Recently, most of my work has been developing enterprise software and web applications. Because I'm building applications that employees spend their whole workday using, productivity and efficiency matters. This information can be uncovered during usability testing.
The simplest way to capture the amount of effort during usability testing is to keep track of the actions or steps necessary to complete a task, usually by counting page views or clicks. Whichever you count should be meaningful and easily countable, either by an automated tool or video playback.
There are two ways to examine the data - comparison to another system, and comparing the average users' performance to the optimal performance.
Compare One App to Another
Use this when you're comparing how many steps it took in the new application vs. the old application. Here, you'll compare the "optimal paths" of both systems and see which one required fewer steps. This doesn't require usability test participants and can be gathered at any time. It can be helpful to present this information in conjunction with a comparison time study, as it may become obvious that App A was faster than App B because it had fewer page views.
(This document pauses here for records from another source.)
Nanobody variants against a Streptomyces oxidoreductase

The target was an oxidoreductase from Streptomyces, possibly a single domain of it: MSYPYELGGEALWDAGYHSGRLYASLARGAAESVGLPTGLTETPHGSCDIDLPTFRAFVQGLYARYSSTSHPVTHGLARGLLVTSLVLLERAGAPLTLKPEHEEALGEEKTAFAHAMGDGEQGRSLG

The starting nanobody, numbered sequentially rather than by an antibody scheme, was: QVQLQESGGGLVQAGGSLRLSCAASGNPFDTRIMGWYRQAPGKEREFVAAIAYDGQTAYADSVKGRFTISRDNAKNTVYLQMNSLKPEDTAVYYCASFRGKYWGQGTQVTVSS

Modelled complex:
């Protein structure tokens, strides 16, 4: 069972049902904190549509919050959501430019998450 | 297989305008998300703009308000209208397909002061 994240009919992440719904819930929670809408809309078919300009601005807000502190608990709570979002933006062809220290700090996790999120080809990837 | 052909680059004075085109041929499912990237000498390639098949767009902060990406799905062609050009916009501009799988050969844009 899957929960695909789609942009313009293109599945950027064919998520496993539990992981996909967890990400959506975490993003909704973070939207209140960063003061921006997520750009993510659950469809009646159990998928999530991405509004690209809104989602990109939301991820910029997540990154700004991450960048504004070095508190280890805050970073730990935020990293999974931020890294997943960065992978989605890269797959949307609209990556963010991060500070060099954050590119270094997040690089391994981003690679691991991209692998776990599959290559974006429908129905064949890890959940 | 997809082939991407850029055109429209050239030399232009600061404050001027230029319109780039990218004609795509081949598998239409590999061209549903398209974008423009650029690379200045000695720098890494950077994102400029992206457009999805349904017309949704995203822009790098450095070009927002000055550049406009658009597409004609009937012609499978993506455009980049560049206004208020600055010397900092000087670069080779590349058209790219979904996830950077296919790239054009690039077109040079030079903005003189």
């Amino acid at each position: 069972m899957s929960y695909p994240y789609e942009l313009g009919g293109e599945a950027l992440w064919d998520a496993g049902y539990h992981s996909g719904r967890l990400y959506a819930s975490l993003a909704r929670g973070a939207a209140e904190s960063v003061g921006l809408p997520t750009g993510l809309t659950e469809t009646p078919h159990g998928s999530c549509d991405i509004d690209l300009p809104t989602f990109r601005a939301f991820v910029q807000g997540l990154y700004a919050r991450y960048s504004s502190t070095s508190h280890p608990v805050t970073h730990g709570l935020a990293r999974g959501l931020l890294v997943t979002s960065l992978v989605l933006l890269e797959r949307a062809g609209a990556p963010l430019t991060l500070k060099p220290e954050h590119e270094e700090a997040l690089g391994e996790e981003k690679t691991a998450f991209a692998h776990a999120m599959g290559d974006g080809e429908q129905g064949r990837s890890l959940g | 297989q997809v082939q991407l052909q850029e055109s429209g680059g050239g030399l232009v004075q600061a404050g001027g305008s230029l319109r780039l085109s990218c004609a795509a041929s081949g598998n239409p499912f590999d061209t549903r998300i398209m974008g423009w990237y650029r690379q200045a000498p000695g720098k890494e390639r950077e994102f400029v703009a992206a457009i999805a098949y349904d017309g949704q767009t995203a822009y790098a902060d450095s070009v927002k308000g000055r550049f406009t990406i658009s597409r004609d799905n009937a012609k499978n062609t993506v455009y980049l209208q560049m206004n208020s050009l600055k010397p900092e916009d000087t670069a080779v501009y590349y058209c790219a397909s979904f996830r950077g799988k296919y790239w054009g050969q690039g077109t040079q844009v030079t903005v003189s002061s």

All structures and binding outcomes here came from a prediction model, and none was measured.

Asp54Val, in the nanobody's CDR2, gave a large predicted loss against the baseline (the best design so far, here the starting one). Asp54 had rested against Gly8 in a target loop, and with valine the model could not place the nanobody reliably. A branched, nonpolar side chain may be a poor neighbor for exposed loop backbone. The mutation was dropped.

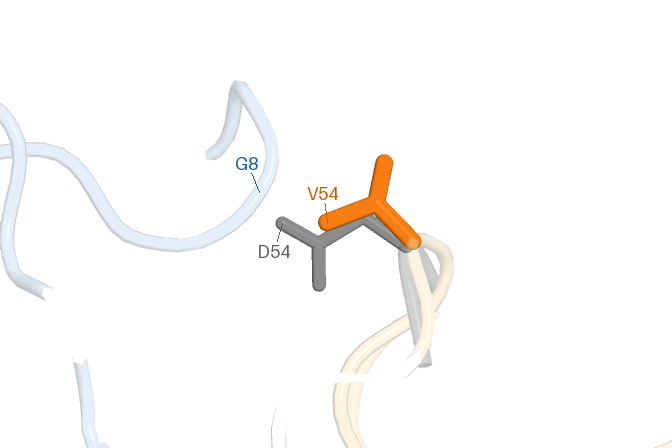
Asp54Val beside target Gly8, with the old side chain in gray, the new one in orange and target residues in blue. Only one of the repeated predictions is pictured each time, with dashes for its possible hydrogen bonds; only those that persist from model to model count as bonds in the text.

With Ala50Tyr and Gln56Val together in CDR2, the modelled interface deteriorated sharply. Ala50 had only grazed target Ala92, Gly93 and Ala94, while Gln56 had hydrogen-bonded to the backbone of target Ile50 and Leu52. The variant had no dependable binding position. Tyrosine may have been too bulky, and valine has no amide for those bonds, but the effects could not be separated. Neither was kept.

Compare the Users' Average Path to the Optimal Path
To do this, you'll compare the average click count or page views per task of all of the users in your usability study to the optimal path for the system. The optimal path should be the expected "best" path for the task.
More than simply reporting efficiency, comparing average performance to optimal performance can uncover usability issues. For example, is there a pattern of users deviating from the "optimal path" scenario in a specific spot? Was part of the process unaccounted for in the design, or could the application benefit from more informed design choices?
Here's the process I use to calculate efficiency against the optimal path benchmark.
- Count the clicks or page views for the optimal path.
- Count the clicks or page views for a task for each user.
- Exclude failed tasks.
- Take the average of the users' values (Excel: =AVERAGE or Data > Data Analysis* > Descriptive Statistics).
- Calculate the confidence interval of the users' values (Excel: Data > Data Analysis* > Descriptive Statistics).
- Compare to the optimal path benchmark and draw conclusions.
*Excel for Mac does not include the Data Analysis package. I use StatPlus instead.